28.07.2023, Ulmenstr. 69, Haus 3, HS 326/327

15:00 Uhr: Benno Rumpf (Southern Methodist University, Dallas, US)

Cold breathers: a statistical explanation for the localization of energy in nonlinear Klein-Gordon lattices

Localization of energy via the formation of discrete breathers is a common, but slightly counterintuitive event in the dynamics of nonlinear lattices. There is a simple statistical explanation for this phenomenon in lattices that conserve a second quantity in addition to the Hamiltonian; in the case of nonlinear Schrödinger systems this second quantity is the wave action. It turns out that the localization of energy is quite similar to the formation of droplets in saturated steam. Unfortunately, this explanation fails for lattices whose only conserved quantity is the Hamiltonian, e.g., nonlinear Klein-Gordon lattices. I will suggest a new explanation for this phenomenon.

26.07.2023, Ulmenstraße 69, Haus 3, HS 326/327

15:00 Uhr : Julia Slipantschuk (University of Warwick, Warwick, UK)

Transfer operators and applications

I will give a short introduction to the theory of transfer operators and explain how the spectral properties of these operators yield insight into the long-term behaviour of the underlying dynamical system. For sufficiently chaotic dynamical systems, the exponential mixing rates are obtained from the eigenvalues of the associated transfer operator.  In very few non-trivial cases it is possible to determine all the mixing rates explicitly. On the other hand, it is often possible to approximate these operators by finite rank operators, and show convergence of the eigenvalues obtained from the respective matrix representations to the actual eigenvalues of the operator.

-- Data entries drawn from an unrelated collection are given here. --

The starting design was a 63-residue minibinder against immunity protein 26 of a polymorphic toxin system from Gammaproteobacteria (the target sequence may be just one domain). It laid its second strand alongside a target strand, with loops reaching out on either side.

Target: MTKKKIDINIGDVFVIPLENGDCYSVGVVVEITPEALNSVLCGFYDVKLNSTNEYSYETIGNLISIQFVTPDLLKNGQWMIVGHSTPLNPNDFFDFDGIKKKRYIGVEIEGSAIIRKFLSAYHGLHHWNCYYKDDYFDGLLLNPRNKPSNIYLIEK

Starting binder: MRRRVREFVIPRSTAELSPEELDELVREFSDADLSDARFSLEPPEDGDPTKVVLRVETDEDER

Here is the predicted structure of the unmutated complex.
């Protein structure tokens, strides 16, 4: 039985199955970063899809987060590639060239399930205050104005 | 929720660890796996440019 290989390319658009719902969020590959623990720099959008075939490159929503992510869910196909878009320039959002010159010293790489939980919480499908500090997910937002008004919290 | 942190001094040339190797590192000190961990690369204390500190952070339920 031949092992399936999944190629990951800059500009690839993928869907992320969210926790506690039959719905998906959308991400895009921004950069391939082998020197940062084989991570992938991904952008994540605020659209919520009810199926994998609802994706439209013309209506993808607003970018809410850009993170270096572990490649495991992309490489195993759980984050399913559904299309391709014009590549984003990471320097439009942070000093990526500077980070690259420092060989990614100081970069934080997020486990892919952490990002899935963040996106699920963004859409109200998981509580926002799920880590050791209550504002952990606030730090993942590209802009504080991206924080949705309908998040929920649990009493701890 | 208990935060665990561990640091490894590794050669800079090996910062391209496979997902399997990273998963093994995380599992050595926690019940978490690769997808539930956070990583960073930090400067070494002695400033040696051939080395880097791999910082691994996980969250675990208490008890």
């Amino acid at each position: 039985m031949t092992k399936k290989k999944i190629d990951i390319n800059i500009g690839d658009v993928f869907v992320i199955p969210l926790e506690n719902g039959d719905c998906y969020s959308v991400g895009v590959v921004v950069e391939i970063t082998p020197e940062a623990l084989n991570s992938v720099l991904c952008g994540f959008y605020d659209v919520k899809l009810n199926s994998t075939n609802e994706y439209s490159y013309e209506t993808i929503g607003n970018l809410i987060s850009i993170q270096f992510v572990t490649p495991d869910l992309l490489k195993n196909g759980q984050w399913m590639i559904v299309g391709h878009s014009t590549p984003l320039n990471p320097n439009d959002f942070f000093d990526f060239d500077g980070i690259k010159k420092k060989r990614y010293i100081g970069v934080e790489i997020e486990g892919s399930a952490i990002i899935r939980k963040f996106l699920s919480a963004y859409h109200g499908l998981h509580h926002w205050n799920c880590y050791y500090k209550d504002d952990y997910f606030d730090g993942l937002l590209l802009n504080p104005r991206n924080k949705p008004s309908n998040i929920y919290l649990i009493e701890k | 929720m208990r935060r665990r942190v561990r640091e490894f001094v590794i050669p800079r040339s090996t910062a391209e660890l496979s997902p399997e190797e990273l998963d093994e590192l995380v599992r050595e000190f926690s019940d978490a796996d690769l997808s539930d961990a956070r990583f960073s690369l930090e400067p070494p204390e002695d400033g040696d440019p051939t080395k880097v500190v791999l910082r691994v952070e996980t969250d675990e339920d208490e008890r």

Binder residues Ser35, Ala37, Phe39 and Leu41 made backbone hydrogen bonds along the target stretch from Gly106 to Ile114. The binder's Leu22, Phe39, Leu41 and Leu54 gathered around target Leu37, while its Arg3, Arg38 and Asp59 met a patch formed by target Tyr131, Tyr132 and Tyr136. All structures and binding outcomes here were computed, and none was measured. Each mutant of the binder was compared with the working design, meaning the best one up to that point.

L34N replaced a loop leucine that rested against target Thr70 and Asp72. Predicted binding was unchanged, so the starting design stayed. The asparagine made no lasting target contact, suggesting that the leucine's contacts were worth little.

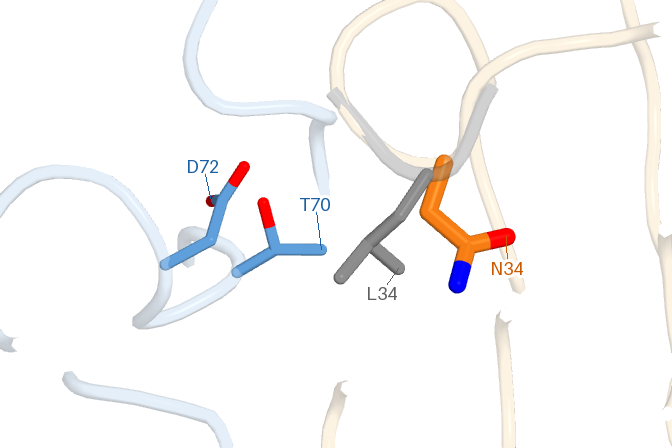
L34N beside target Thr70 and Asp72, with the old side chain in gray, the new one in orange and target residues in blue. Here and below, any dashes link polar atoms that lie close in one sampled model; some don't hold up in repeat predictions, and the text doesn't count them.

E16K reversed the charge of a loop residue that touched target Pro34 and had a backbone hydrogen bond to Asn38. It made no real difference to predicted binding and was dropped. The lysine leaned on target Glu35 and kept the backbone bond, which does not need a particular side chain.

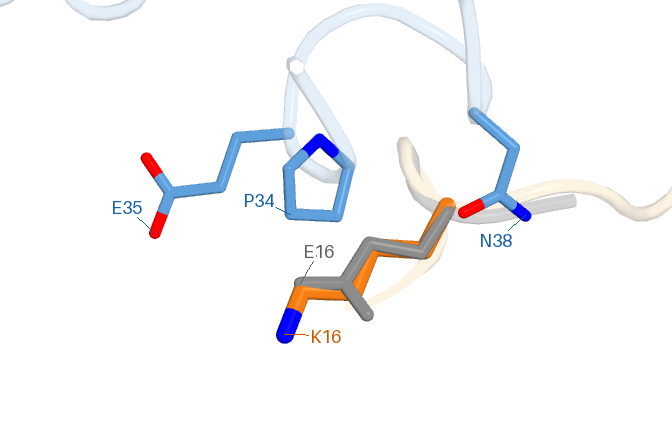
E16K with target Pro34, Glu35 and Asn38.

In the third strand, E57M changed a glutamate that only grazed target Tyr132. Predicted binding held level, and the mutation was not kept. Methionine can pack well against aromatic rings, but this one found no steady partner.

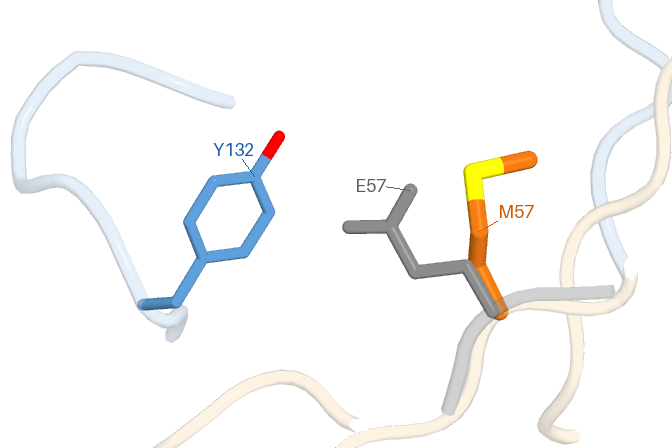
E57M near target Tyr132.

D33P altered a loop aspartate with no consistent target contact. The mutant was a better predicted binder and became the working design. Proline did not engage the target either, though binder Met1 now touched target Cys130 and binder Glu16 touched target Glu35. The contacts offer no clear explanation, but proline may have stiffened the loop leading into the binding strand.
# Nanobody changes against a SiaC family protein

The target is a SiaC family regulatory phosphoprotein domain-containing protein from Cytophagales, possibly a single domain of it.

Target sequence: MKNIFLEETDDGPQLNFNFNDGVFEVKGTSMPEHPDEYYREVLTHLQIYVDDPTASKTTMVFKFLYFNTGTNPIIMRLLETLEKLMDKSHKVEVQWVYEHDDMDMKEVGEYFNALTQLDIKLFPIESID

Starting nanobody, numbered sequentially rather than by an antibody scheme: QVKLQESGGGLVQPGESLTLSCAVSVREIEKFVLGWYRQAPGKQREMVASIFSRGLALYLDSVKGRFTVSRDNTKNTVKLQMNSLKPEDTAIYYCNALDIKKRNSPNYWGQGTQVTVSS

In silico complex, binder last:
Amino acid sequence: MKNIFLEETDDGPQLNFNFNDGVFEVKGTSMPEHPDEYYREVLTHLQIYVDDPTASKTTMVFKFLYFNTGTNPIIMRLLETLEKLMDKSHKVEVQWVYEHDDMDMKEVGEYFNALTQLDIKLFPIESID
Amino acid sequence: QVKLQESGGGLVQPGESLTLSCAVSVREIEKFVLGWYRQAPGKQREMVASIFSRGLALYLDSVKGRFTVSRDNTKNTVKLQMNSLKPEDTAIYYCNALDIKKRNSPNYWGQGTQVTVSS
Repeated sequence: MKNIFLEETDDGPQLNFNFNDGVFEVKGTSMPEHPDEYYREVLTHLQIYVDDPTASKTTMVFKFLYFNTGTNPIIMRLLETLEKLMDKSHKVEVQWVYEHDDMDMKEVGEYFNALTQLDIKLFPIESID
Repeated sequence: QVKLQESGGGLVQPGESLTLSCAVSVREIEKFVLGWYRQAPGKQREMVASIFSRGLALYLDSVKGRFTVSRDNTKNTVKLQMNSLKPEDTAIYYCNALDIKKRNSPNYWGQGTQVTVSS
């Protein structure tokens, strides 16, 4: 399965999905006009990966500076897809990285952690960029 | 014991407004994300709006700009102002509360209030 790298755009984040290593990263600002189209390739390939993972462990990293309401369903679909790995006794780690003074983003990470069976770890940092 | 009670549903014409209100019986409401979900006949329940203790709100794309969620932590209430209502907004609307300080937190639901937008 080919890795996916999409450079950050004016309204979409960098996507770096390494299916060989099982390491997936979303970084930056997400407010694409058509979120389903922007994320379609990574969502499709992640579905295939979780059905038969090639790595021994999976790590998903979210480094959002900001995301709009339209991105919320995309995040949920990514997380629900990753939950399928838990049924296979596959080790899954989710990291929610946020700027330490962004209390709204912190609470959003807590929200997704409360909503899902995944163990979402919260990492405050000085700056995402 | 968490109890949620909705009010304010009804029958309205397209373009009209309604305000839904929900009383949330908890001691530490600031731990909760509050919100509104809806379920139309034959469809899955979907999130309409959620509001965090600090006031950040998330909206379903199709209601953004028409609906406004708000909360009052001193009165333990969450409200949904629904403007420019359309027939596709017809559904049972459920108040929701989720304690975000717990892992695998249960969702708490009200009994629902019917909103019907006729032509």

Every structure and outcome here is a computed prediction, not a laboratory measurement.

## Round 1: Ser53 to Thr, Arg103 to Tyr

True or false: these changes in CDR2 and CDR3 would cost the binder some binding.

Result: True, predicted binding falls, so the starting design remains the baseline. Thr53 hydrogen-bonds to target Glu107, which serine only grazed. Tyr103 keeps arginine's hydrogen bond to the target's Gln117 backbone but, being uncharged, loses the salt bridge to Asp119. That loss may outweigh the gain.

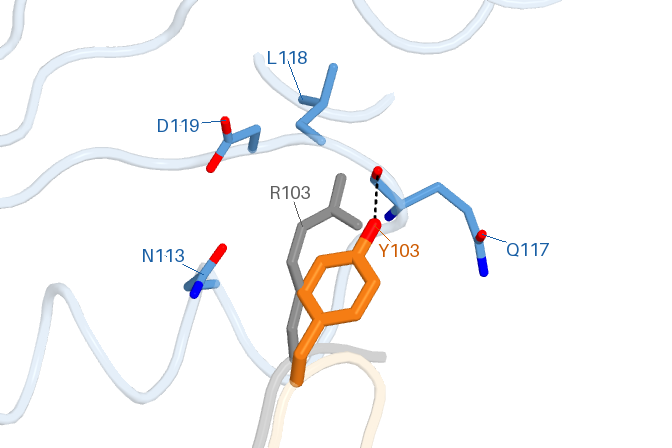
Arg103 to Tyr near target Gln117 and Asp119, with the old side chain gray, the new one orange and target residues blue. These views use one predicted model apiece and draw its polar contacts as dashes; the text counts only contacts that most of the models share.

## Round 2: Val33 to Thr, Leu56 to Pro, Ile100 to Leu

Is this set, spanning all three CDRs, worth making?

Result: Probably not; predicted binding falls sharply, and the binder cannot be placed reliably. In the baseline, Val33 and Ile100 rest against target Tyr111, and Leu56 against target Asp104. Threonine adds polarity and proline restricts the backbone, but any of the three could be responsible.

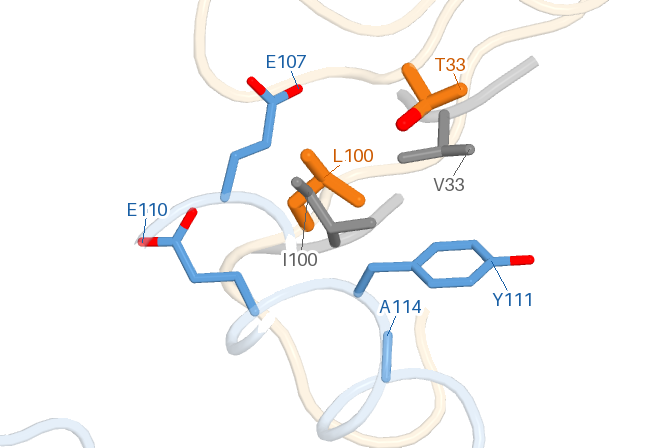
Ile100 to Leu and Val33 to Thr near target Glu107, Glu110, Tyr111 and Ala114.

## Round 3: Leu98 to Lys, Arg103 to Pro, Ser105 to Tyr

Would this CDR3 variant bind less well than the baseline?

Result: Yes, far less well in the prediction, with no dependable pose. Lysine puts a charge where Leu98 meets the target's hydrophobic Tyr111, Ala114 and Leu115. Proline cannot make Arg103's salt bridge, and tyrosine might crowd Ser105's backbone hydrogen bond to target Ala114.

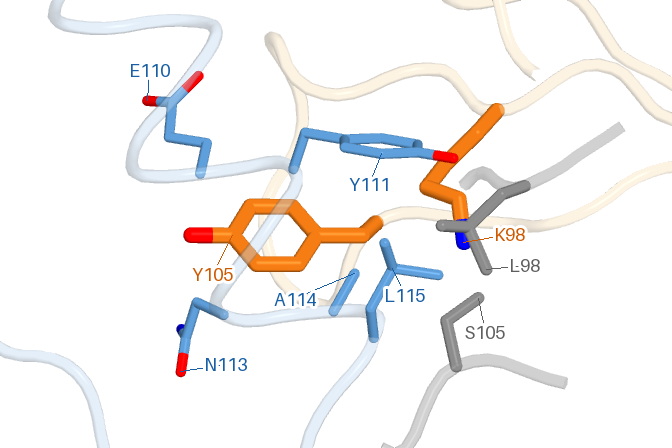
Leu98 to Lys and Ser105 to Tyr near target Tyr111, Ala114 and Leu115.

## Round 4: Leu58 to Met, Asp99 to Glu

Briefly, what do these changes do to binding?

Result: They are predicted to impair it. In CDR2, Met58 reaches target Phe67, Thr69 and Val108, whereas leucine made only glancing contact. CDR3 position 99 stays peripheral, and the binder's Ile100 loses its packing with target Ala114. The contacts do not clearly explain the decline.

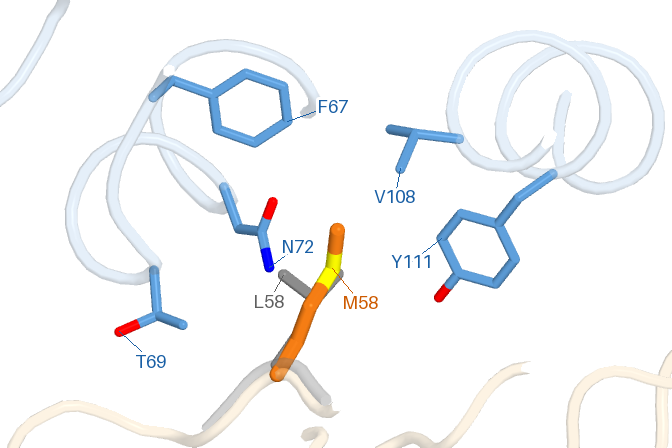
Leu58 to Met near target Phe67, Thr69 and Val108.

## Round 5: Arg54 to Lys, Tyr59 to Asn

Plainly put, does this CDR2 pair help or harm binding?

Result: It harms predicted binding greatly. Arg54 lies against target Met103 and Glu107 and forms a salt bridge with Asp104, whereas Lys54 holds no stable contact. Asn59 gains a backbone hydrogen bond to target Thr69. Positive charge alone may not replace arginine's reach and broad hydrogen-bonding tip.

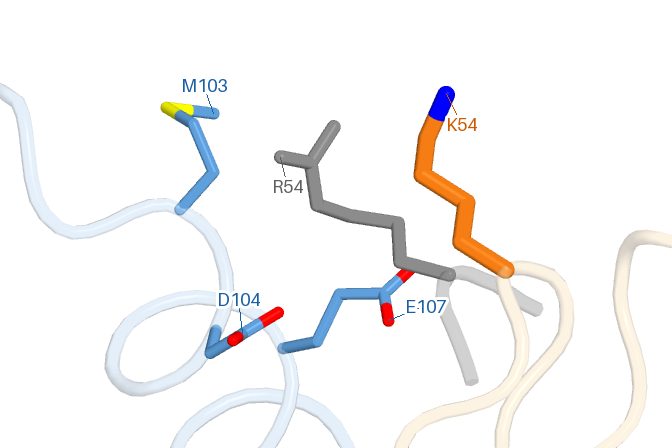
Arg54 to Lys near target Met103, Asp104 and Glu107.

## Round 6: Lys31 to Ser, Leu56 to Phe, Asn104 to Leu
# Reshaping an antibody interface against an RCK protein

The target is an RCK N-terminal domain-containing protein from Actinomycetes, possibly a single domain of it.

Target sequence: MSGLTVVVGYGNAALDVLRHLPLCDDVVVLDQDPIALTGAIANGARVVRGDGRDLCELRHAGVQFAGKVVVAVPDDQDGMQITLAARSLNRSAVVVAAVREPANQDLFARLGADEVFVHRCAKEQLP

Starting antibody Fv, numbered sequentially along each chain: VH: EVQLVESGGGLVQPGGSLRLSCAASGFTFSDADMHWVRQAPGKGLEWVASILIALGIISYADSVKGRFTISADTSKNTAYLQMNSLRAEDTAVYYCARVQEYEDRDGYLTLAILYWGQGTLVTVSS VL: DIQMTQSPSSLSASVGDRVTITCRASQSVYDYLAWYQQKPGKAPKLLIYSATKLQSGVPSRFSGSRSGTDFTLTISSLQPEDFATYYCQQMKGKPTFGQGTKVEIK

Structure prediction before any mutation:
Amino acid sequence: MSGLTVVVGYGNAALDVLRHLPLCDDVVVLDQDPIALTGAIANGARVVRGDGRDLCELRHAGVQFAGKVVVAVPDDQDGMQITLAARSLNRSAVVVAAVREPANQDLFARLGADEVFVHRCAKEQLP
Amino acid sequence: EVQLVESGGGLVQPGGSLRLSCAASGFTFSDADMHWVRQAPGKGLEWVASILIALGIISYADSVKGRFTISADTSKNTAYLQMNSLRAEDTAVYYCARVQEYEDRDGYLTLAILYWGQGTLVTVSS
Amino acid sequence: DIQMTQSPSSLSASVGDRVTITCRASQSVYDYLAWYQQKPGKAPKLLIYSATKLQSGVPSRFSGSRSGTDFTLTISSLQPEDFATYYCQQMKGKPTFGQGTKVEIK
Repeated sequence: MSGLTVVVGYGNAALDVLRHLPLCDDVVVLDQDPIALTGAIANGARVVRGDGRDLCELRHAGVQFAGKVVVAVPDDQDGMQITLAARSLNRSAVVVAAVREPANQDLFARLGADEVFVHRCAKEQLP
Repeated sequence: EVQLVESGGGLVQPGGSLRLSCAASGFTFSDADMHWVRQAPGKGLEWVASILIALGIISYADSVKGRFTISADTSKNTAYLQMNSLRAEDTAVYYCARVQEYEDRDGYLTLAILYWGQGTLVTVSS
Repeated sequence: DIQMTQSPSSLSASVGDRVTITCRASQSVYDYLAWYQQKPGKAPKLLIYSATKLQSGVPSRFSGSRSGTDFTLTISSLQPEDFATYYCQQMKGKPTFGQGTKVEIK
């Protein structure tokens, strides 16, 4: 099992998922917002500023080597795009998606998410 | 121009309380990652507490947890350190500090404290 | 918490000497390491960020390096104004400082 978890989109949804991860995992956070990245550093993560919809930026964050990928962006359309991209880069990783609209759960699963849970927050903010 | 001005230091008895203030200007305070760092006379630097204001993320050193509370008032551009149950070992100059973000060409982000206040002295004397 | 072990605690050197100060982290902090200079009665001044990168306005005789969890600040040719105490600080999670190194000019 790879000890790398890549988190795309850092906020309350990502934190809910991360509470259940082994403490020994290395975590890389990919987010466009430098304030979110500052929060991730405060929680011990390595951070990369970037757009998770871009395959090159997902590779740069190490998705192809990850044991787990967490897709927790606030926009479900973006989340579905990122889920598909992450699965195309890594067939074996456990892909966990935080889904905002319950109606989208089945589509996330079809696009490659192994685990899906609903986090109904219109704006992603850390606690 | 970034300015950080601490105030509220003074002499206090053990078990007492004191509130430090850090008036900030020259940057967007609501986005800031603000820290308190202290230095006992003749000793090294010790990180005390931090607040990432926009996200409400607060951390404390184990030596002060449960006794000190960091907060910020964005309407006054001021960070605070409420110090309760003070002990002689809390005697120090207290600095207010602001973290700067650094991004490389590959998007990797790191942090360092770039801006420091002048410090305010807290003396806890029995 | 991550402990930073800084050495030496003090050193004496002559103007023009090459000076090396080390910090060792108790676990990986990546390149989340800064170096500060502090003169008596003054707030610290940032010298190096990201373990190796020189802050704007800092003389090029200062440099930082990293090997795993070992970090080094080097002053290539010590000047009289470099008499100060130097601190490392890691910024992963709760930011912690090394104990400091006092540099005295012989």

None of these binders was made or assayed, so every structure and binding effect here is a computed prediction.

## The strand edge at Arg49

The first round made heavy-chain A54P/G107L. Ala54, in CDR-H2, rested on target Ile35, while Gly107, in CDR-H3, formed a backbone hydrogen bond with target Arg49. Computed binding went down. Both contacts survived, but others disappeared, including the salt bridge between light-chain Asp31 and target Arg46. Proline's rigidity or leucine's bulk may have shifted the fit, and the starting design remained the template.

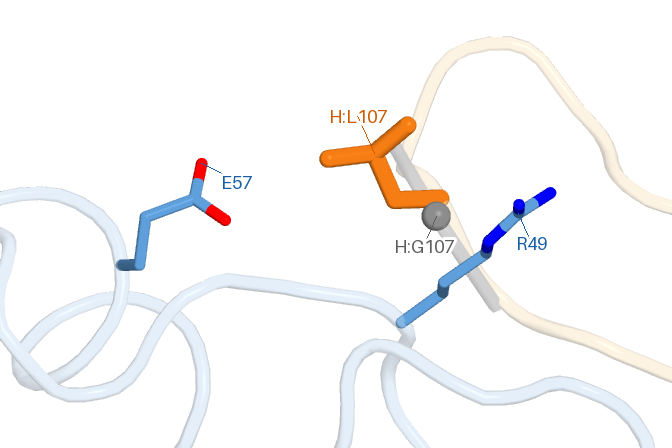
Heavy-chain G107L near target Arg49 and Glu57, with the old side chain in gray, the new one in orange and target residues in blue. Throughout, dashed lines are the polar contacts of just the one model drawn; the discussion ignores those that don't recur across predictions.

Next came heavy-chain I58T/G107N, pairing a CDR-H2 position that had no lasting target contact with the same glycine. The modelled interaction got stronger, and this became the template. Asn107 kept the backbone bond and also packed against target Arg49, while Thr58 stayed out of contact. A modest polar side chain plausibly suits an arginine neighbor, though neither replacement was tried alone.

26.07.2023, Ulmenstr. 69, Haus 3, HS 326/327

16:00 Uhr: Oscar F. Bandtlow (Queen Mary University of London, London, UK)

Spectral approximation of evolution operators using dynamical mode decomposition

A class of algorithms known as extended dynamic mode decomposition (EDMD) has been shown to be empirically effective at identifying intrinsic modes of a dynamical system from time-series data. The algorithm amounts to constructing an NxN matrix by observing a dynamical system through N observables at a sequence of M phase space points. While empirically successful, there are few rigorous results on the convergence this algorithm. Moreover, the relationship between M and N remains obscure.

In this talk I will focus on analytic expanding circle maps and show that spectral data of the EDMD matrices can be linked to spectral data (for example eigenvalues, also known as Ruelle resonances in this context) of the Perron-Frobenius operator or its dual, the Koopman operator, associated to the underlying map, provided both operators are considered on suitable function spaces. In particular, I will show that for equidistantly chosen phase space points, spectra of the EDMD matrices converge to the Ruelle resonances at exponential speed in N, provided that the number of data points M is chosen to be a constant multiple of N, where the constant depends on complex expansion properties of the underlying analytic circle map.

This is joint work with Wolfram Just and Julia Slipantschuk.